Not only have few offenders provided information on the whereabouts of users’ identities, but many have also refused to state their intentions for how they will use this information in clear words. Furthermore, few companies ask for permission to use users’ identities in understandable layman’s terms. Rather, the “agreement” they end up providing is laborious and confusing. To conduct a short experiment, I checked the privacy policy agreement for Amazon. 


The vernacular used throughout it is vague. The section titled “For What Purposes Does Amazon Use Your Personal Information?” includes a line that states, “When you use our voice, image and camera services, we use your voice input, images, videos, and other personal information to respond to your requests, provide the requested service to you, and improve our services.” 


What does it mean by “improve services?” It is unsettling that, by simply asking Amazon’s Alexa or Echo Devices a basic question, a highly influential company has access to a recording of your voice.


That being said, Amazon provides data about how to delete your voice recordings. However, as we all know, once something is on the Internet, it can never be fully deleted. As much as I would like to commend Amazon and other companies for their facade of privacy, I believe their privacy statements are wholly unnecessary and only exist to keep their actions within legal privacy standards. 


I am not advocating against the advancement of technology through AI. In fact, AI has provided imaginative solutions to everyday problems, home protection and many other issues. I have not lost hope that more regulations will be passed over time as we continue improving our gadgets. Yet, I believe that additional legislation is the only way we can move forward in an ethical and protected manner.

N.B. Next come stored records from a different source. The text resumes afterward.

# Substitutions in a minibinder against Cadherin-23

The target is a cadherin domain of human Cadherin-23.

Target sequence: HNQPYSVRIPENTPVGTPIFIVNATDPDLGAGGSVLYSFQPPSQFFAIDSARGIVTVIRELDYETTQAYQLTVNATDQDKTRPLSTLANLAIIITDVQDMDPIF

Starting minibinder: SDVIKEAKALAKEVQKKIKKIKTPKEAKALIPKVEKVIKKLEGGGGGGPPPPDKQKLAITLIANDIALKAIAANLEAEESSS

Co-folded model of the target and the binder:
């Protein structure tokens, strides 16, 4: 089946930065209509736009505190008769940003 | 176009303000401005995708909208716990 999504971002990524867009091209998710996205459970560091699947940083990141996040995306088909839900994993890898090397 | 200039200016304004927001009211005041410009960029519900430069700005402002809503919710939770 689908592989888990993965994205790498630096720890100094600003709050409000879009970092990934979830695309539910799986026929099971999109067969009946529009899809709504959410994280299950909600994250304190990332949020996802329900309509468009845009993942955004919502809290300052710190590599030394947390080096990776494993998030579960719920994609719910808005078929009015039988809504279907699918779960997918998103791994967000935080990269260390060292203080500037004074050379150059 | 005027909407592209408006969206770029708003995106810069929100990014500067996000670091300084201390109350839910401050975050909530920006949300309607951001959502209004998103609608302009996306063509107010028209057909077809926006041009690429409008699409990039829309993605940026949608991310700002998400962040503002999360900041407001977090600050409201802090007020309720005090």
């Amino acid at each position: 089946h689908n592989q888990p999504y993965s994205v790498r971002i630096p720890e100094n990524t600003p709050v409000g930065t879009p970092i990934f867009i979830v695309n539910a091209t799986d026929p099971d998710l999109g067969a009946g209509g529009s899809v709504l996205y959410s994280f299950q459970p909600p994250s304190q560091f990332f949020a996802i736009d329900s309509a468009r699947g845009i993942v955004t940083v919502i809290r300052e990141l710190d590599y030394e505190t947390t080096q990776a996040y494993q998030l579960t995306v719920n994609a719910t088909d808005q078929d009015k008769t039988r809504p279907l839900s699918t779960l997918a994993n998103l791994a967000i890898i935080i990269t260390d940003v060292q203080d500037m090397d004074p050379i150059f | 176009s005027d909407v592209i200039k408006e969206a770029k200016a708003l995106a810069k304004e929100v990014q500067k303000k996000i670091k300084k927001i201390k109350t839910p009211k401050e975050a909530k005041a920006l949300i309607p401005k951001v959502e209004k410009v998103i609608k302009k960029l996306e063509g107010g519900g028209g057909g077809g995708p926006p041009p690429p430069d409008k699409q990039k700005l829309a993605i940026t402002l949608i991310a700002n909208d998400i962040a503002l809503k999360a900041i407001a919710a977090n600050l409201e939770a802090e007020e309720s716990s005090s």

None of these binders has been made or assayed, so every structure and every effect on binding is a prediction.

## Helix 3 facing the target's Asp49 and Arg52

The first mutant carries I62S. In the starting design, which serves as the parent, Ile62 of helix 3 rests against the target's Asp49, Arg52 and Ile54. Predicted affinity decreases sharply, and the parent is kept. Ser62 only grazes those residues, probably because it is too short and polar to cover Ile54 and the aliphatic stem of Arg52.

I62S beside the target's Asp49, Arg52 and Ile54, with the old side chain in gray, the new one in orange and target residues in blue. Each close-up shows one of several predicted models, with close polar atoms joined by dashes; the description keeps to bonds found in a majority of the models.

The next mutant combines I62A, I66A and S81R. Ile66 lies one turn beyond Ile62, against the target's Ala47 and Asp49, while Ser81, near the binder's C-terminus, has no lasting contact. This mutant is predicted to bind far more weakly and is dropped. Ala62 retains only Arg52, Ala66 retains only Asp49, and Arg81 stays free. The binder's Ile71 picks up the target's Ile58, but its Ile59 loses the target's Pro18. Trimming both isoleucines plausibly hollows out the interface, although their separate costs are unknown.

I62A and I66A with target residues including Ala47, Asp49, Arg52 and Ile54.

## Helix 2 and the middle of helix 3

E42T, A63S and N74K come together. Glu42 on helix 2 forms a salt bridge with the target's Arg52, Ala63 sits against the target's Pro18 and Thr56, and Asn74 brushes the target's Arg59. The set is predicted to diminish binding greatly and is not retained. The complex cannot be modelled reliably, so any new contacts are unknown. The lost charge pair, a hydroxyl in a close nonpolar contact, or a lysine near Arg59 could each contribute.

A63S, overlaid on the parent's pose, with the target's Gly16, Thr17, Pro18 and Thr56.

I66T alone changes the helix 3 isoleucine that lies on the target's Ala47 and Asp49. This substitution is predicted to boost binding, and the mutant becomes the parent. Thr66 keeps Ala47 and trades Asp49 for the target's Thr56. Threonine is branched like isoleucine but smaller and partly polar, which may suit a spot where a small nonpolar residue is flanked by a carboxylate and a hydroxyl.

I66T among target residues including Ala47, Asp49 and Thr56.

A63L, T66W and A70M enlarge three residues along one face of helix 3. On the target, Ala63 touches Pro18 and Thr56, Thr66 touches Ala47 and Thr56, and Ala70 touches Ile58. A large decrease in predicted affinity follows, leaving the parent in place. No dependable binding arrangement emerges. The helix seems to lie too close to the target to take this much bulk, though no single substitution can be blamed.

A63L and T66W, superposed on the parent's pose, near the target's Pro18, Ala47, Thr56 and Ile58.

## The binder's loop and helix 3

I hope that the population becomes more aware of the risks they take as consumers. A solution to this would be a heavier emphasis on the privacy policy and agreements for the devices, followed by a statement by the companies on their utmost importance. If the agreements were reworded to be less ambiguous and confusing, I would place less blame on the companies themselves.


Unfortunately, the hold these corporations have on us is unavoidable. Ask yourself is the convenience of today’s technology worth your identity? 


Haley Daniels, FCRH ’23, is a psychology and English major from Hershey, Penn.